The essential video companion

  • ★ 3Blue1Brown (Grant Sanderson), Essence of Linear Algebra (free, on YouTube). Watch the episodes "Linear combinations, span, and basis" and "Inverse matrices, column space, and null space" alongside this chapter. The first animates the column picture — how scaled column vectors combine to reach a target — better than any static figure can; the second shows geometrically why a singular transformation makes some right-hand sides unreachable (no solution) and others over-reachable (infinitely many), which is precisely the dichotomy of Section 3.7. Best fit for: everyone; indispensable for seeing the column picture move.

Free and open resources

  • MIT OpenCourseWare 18.06, Linear Algebra (Gilbert Strang), Lecture 1 — "The Geometry of Linear Equations." Free video.
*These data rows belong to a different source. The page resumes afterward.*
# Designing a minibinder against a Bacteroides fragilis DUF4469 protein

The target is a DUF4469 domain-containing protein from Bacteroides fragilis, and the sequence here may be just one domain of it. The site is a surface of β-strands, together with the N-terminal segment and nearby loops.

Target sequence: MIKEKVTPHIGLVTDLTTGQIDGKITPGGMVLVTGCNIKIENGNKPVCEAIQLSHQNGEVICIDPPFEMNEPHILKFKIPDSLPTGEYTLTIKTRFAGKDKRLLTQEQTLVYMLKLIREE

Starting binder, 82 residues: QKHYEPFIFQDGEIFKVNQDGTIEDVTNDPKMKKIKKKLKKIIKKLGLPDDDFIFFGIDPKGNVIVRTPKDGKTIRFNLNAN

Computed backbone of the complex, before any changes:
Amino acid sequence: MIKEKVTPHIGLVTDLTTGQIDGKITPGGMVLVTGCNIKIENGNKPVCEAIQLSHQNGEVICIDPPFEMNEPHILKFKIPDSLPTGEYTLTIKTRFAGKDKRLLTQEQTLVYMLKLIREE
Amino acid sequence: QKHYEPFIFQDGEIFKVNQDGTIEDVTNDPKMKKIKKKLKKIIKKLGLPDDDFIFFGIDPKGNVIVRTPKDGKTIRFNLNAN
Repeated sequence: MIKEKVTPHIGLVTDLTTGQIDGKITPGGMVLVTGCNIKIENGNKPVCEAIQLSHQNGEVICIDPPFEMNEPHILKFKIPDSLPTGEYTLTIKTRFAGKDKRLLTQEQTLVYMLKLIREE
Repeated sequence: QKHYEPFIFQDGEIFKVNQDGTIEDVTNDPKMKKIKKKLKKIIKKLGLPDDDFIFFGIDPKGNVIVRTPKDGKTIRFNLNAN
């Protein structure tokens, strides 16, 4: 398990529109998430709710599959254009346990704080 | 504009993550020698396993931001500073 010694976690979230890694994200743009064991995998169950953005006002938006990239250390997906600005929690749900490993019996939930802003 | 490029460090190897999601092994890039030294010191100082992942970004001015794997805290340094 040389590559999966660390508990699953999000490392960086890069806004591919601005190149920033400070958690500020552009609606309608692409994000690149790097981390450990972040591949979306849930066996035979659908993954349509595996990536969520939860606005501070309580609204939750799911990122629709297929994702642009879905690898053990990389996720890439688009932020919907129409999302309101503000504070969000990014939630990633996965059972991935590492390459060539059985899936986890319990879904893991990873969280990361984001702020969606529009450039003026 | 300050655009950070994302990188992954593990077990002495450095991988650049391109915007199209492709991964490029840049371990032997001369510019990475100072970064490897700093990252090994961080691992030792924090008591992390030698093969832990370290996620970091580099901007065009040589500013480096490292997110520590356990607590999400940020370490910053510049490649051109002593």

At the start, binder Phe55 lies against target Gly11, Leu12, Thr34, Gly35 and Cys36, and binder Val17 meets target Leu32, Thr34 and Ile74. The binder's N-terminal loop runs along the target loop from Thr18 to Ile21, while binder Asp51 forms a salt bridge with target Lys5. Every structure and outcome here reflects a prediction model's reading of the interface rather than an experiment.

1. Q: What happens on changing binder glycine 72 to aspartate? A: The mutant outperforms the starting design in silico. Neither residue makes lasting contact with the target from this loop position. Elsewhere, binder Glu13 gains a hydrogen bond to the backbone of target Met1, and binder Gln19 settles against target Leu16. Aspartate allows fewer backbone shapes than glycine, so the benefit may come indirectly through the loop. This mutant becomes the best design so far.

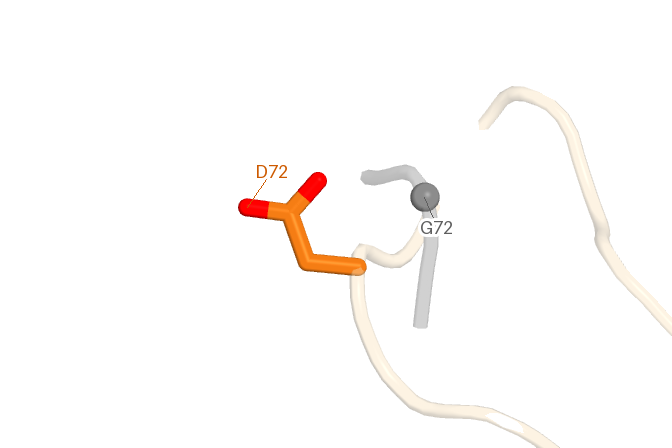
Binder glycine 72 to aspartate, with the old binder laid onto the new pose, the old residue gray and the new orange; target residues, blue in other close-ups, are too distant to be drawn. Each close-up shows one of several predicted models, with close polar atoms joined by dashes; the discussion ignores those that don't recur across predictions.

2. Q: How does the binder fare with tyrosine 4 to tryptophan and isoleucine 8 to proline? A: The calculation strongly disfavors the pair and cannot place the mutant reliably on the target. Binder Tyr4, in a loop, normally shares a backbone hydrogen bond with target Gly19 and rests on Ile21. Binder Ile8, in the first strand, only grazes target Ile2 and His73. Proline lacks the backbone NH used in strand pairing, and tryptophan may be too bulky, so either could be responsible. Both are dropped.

Strang draws the row picture and the column picture for the same small system, live on the board, in the first fifteen minutes — the ideal companion to Sections 3.2–3.3. Search "MIT 18.06 Lecture 1."
  • Khan Academy, Systems of equations and Linear Algebra. Free, exercise-driven coverage of solving and interpreting small systems; good for shoring up the high-school-level row picture before this chapter's deeper treatment.
  • Immersive Math, Immersive Linear Algebra (immersivemath.com). Free online book with interactive figures; its chapter on Gaussian elimination opens with the geometry of intersecting planes, matching this chapter's anchor image.
  • numpy documentation — numpy.linalg.solve, numpy.linalg.matrix_rank, and numpy.linalg.lstsq. The reference pages for the three functions used throughout this chapter. The lstsq page in particular explains what is returned for rank-deficient systems — useful background for the Computational Note in Section 3.4.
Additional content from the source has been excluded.